The religion in which he lived and died was that of the church of Rome,
to which, in his correspondence with Racine, he professes himself a
sincere adherent. That he was not scrupulously pious in some part of his
life, is known by many idle and indecent applications of sentences taken
from the scriptures; a mode of merriment which a good man dreads for its
profaneness, and a witty man disdains for its easiness and vulgarity.

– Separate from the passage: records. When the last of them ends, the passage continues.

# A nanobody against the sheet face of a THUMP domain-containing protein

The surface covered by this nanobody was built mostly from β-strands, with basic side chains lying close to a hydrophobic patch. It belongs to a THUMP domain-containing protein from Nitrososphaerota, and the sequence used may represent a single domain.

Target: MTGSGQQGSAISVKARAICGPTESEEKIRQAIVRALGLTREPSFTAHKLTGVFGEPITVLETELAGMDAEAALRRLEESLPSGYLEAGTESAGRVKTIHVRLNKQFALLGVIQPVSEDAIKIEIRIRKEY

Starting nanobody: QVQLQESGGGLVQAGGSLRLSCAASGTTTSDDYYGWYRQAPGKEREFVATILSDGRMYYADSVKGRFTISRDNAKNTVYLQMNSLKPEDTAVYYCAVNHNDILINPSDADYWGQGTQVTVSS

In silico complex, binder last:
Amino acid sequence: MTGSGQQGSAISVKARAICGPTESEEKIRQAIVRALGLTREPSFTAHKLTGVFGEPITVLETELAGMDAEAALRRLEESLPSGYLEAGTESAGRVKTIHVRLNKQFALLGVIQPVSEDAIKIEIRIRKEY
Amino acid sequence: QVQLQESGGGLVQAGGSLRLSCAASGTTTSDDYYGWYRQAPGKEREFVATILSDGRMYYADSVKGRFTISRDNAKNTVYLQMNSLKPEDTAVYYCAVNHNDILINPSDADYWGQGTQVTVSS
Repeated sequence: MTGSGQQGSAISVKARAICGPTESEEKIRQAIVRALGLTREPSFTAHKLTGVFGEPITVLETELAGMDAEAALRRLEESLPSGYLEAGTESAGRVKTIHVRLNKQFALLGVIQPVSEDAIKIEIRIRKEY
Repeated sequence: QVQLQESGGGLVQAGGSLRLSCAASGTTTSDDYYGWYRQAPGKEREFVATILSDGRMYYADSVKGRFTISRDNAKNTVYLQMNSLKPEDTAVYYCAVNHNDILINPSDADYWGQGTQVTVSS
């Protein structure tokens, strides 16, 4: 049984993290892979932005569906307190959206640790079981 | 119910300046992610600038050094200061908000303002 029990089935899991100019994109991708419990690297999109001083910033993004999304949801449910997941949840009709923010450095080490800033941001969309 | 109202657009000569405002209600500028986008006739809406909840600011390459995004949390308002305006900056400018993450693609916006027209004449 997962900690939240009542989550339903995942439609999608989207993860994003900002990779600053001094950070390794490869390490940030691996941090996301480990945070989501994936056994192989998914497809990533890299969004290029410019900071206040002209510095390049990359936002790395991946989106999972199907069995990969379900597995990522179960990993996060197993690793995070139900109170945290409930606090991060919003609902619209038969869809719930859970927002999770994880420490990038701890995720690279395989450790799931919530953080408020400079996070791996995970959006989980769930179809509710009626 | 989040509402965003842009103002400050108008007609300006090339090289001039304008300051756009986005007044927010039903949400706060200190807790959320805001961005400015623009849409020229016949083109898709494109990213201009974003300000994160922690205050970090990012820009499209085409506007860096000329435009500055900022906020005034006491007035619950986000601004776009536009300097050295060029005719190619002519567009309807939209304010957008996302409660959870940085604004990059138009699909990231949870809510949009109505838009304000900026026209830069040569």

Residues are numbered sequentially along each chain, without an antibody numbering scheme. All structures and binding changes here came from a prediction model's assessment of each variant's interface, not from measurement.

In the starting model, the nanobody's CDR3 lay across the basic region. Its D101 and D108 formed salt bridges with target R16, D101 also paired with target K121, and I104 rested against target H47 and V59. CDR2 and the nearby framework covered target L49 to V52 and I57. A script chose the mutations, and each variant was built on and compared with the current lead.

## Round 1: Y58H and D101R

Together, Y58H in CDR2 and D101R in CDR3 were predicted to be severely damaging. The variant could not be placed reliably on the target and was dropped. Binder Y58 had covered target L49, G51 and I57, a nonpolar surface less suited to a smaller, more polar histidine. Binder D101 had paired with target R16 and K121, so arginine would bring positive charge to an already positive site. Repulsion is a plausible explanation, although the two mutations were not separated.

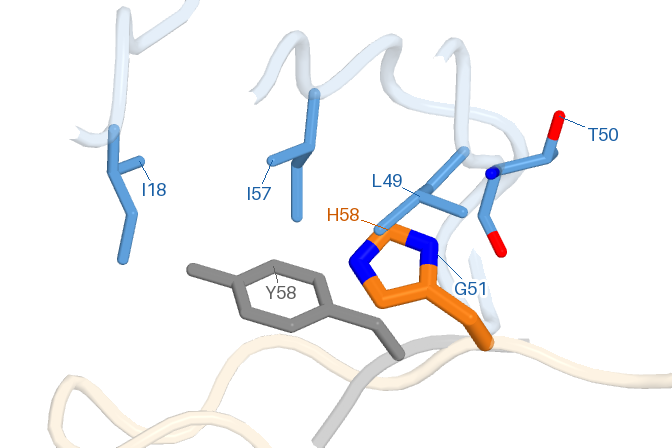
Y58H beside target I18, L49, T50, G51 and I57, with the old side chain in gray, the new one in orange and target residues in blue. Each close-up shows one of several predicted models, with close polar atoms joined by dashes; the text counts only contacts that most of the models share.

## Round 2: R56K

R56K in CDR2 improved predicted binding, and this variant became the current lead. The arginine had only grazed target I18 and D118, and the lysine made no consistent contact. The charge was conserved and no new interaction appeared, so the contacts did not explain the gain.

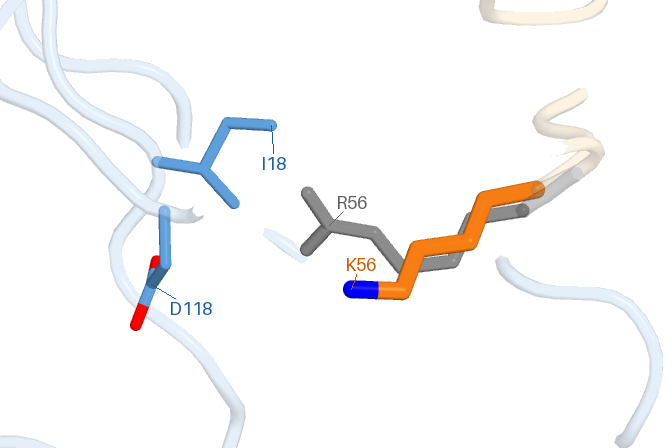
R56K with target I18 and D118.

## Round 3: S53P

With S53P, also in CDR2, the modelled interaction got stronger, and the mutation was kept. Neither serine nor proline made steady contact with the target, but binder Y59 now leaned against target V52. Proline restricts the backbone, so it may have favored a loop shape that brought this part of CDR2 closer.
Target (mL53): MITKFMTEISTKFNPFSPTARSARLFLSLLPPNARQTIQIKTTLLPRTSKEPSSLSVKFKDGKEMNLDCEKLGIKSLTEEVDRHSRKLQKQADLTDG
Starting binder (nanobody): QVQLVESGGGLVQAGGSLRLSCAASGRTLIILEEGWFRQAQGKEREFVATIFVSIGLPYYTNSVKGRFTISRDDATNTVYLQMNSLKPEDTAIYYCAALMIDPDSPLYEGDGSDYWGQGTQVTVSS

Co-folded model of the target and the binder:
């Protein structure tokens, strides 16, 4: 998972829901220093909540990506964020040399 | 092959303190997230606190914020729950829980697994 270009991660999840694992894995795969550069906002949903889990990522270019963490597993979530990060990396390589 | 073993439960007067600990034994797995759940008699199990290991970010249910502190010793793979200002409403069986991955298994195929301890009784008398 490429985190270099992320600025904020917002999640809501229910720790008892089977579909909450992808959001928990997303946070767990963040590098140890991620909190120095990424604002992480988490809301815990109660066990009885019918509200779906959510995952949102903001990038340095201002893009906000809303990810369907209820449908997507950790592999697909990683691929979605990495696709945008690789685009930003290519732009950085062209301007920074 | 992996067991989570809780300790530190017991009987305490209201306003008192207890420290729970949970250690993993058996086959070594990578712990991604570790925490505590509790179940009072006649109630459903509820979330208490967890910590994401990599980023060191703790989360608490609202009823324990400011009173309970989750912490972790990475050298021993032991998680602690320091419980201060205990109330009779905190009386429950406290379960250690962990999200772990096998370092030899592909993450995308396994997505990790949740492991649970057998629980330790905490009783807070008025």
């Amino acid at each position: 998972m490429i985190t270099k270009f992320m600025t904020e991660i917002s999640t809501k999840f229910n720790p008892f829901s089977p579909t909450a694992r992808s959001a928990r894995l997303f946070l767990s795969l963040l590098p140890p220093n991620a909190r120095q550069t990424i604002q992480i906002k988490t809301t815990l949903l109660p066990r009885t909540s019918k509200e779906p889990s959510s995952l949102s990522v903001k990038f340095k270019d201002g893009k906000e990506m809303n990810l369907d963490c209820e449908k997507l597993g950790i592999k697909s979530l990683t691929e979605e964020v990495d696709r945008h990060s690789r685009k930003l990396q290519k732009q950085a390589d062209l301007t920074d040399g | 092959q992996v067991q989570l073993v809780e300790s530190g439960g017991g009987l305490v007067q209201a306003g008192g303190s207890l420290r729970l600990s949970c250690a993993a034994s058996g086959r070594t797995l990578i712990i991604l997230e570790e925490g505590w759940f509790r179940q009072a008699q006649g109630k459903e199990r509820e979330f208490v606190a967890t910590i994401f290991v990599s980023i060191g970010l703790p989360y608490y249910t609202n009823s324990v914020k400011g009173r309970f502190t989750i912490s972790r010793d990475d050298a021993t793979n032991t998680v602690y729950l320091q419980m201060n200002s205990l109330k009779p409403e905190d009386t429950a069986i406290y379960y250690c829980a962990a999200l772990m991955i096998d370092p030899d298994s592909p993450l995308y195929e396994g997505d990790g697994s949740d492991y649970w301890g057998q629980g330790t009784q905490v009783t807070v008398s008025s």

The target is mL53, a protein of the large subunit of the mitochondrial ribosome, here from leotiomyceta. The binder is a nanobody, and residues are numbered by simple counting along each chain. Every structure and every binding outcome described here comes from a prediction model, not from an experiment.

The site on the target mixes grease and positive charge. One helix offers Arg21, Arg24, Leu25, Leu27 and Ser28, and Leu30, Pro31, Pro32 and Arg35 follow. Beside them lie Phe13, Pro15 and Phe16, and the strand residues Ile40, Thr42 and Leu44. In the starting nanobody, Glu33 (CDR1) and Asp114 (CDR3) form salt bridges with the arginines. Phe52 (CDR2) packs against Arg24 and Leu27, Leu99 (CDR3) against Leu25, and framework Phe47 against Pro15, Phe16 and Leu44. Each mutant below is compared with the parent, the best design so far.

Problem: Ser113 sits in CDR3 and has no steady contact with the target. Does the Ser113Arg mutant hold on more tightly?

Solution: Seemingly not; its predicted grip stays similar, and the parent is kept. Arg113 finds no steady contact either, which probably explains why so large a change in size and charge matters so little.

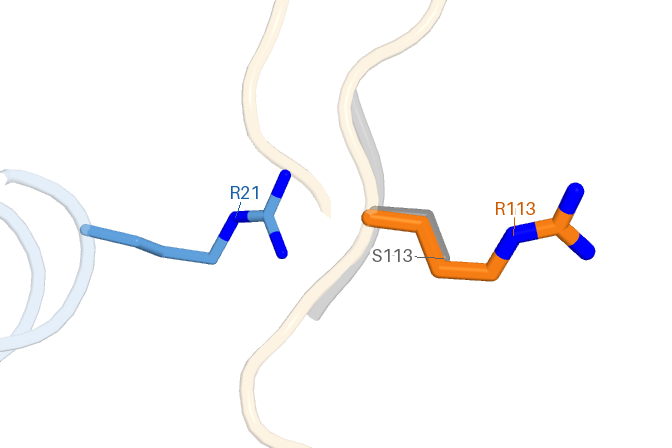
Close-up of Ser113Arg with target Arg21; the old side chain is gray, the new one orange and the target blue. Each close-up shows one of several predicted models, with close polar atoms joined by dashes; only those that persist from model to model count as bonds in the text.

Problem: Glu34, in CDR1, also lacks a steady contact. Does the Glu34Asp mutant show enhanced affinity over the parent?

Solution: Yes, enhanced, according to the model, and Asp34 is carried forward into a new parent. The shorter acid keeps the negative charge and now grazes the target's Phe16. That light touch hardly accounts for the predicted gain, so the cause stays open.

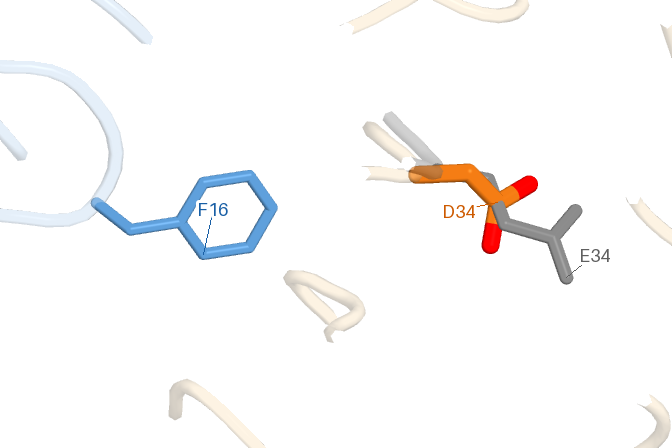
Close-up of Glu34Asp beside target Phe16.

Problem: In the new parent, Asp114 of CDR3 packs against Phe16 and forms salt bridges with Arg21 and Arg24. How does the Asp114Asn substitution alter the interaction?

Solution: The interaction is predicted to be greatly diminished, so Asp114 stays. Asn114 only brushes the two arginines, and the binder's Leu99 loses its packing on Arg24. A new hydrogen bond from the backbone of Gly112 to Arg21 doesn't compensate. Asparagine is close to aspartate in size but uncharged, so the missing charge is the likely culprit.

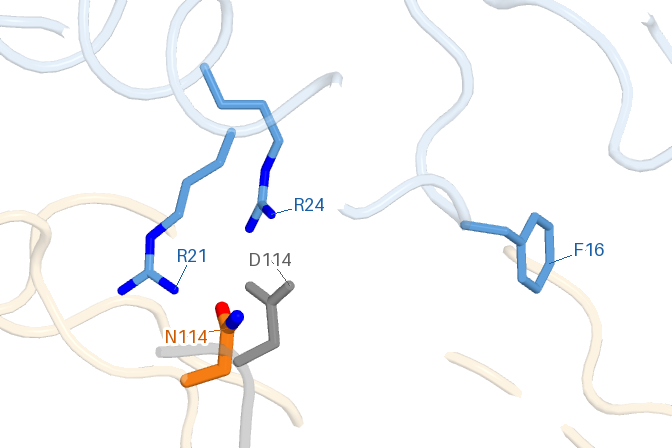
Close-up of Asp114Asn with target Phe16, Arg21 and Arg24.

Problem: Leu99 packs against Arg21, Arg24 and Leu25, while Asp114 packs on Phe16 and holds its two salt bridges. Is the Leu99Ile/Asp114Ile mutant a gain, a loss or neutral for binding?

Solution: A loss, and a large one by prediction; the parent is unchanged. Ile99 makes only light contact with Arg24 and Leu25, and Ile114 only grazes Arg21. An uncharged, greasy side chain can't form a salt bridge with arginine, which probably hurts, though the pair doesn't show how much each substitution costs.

But to whatever levities he has been betrayed, it does not appear that
his principles were ever corrupted, or that he ever lost his belief of
revelation. The positions, which he transmitted from Bolingbroke, he
seems not to have understood; and was pleased with an interpretation,
that made them orthodox.
A man of such exalted superiority, and so little moderation, would
naturally have all his delinquencies observed and aggravated; those who
could not deny that he was excellent, would rejoice to find that he was
not perfect.
Perhaps it may be imputed to the unwillingness with which the same man
is allowed to possess many advantages, that his learning has been
depreciated. He certainly was, in his early life, a man of great
literary curiosity; and, when he wrote his Essay on Criticism, had, for
his age, a very wide acquaintance with books. When he entered into the
living world, it seems to have happened to him, as to many others, that
he was less attentive to dead masters; he studied in the academy of
Paracelsus, and made the universe his favourite volume. He gathered his
notions fresh from reality, not from the copies of authors, but the
originals of nature. Yet, there is no reason to believe, that literature
ever lost his esteem; he always professed to love reading; and Dobson,
who spent some time at his house, translating his Essay on Man, when I
asked him what learning he found him to possess, answered, "More than I
expected." His frequent references to history, his allusions to various
kinds of knowledge, and his images, selected from art and nature, with
his observations on the operations of the mind, and the modes of life,
show an intelligence perpetually on the wing, excursive, vigorous, and
diligent, eager to pursue knowledge, and attentive to retain it.
From this curiosity arose the desire of travelling, to which he alludes
in his verses to Jervas; and which, though he never found an opportunity
to gratify it, did not leave him till his life declined.